Paul Engo

Personal information
- Nationality: Nigerian
- Born: 5 October 1931 Ebolowa, Cameroon
- Died: 26 April 2010 (aged 78) Yaoundé, Cameroon

Sport
- Sport: Athletics
- Event: triple jump
- Club: London Athletic Club

= Paul Engo =

Cameroonian athlete and jurist

Paul Bamela Engo (21 October 1931 – 26 April 2010) was a Cameroonian diplomat, judge and triple jumper who represented Nigeria at the 1956 Summer Olympics in Melbourne.

== Biography ==
Engo was born in Ebolowa, Cameroon to the family of Fredrick Engo Mimbe and Elizabeth Ekoto Nku’u. His mother died when he was six and the family moved to Warri, Nigeria where his father worked. Engo attended Edo College, Benin.
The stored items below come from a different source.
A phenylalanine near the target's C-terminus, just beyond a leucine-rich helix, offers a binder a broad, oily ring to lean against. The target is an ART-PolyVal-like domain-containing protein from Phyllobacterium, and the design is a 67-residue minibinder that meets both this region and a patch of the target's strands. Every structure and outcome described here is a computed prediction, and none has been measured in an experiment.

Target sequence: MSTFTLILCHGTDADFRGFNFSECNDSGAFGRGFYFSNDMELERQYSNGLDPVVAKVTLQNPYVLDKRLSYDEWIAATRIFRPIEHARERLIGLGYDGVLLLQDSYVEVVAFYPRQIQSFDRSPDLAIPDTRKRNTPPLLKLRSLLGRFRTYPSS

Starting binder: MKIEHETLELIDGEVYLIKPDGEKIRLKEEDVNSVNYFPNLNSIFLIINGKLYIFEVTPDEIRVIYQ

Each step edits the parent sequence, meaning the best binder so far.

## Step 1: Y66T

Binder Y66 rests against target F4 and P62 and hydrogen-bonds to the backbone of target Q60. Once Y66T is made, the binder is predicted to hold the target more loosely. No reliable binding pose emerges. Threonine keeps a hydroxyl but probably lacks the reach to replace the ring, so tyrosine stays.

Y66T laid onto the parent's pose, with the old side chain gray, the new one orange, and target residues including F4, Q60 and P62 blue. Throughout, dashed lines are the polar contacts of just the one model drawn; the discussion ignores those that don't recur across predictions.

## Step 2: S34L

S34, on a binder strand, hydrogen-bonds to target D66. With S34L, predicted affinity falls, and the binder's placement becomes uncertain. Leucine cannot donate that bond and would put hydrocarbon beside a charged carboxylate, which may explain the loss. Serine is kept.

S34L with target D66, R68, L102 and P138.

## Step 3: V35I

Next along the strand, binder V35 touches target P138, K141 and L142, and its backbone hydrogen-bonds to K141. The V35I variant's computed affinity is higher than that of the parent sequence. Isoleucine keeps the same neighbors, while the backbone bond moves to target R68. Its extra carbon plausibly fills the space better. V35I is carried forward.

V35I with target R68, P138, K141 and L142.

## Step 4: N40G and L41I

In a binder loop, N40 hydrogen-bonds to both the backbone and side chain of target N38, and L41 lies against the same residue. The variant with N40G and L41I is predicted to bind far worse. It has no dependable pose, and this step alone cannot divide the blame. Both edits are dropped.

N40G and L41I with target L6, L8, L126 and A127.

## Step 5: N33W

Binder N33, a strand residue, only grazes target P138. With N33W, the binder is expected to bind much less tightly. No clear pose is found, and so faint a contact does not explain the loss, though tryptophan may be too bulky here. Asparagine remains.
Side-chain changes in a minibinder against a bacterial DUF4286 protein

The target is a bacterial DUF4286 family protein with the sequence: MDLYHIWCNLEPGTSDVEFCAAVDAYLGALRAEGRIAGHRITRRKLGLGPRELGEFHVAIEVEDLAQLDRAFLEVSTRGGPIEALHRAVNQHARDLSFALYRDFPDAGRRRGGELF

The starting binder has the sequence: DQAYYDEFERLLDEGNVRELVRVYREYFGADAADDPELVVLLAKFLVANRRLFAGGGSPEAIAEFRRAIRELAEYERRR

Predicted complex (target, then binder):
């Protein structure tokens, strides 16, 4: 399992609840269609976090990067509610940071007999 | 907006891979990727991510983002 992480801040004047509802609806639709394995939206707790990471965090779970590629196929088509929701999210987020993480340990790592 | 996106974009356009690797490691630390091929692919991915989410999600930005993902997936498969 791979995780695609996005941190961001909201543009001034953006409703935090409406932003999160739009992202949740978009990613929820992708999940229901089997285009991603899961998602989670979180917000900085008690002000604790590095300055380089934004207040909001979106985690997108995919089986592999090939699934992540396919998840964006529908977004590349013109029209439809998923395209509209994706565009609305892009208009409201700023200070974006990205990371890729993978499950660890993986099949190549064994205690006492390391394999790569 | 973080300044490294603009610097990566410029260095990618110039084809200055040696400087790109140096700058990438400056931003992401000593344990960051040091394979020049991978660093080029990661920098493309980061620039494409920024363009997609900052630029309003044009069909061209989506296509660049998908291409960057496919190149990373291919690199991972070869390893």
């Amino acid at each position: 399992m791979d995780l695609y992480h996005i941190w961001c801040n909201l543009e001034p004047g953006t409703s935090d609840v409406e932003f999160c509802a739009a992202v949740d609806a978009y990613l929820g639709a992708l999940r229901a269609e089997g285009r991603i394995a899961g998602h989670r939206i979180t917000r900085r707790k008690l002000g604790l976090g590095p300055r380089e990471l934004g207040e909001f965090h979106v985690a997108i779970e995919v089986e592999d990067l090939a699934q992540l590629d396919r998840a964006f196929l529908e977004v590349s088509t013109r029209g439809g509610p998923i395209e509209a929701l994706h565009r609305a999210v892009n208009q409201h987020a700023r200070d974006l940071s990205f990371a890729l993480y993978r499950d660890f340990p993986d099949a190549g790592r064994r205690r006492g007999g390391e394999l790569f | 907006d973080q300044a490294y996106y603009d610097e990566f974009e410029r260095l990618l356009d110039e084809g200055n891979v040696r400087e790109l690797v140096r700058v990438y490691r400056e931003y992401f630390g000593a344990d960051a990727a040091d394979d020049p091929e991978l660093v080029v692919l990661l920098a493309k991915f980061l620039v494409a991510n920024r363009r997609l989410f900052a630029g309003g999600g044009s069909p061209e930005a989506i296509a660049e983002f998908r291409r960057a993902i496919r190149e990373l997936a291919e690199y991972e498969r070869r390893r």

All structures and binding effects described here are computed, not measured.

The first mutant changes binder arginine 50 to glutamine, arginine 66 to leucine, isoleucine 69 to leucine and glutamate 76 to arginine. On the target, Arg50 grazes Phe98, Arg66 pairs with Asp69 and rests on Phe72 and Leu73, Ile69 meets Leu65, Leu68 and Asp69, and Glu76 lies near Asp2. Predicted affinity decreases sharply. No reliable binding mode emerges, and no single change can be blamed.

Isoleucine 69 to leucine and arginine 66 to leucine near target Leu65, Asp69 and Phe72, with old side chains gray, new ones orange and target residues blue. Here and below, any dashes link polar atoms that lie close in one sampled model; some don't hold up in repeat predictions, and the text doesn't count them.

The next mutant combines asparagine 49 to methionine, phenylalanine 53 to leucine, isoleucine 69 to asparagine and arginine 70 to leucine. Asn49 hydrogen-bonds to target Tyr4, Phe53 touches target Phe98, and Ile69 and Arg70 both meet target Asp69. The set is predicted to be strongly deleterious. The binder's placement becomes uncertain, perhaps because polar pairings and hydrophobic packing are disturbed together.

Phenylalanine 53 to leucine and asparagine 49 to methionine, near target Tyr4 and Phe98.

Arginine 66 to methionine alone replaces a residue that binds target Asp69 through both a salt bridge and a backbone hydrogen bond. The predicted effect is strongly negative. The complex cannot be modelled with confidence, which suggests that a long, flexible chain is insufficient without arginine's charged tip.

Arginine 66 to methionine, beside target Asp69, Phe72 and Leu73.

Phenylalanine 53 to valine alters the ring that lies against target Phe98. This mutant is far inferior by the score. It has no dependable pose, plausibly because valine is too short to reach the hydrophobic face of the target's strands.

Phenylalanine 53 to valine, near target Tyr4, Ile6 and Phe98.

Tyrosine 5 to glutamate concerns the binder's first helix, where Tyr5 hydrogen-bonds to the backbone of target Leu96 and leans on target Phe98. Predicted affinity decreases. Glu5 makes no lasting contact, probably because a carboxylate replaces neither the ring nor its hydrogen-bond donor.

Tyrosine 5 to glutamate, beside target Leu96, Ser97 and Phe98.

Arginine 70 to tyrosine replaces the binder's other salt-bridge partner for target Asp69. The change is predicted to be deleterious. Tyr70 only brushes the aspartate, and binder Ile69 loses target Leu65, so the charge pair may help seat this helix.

He studied law at the Middle Temple in London and was affiliated with the London Athletic Club prior to the Olympics. Esiri finished second behind Ken Wilmshurst in the triple jump event at the 1954 AAA Championships and second behind Wilmshurst at the 1955 AAA Championships.

At the 1956 Olympic Games in Melbourne, Engo qualified for the final round and improved on his previous attempts with a final round leap of 15.03m.

Engo also finished ninth in the 1958 British Empire and Commonwealth Games triple jump.
After he finished studies in U.K. and qualified as a lawyer, he started work at the Federal Ministry of Justice, Lagos. Later he returned to Cameroon where he joined the foreign service and rose to the position of the Ambassador to the United Nations in New York.

He was also a justice of the International Tribunal for the Law of the Sea.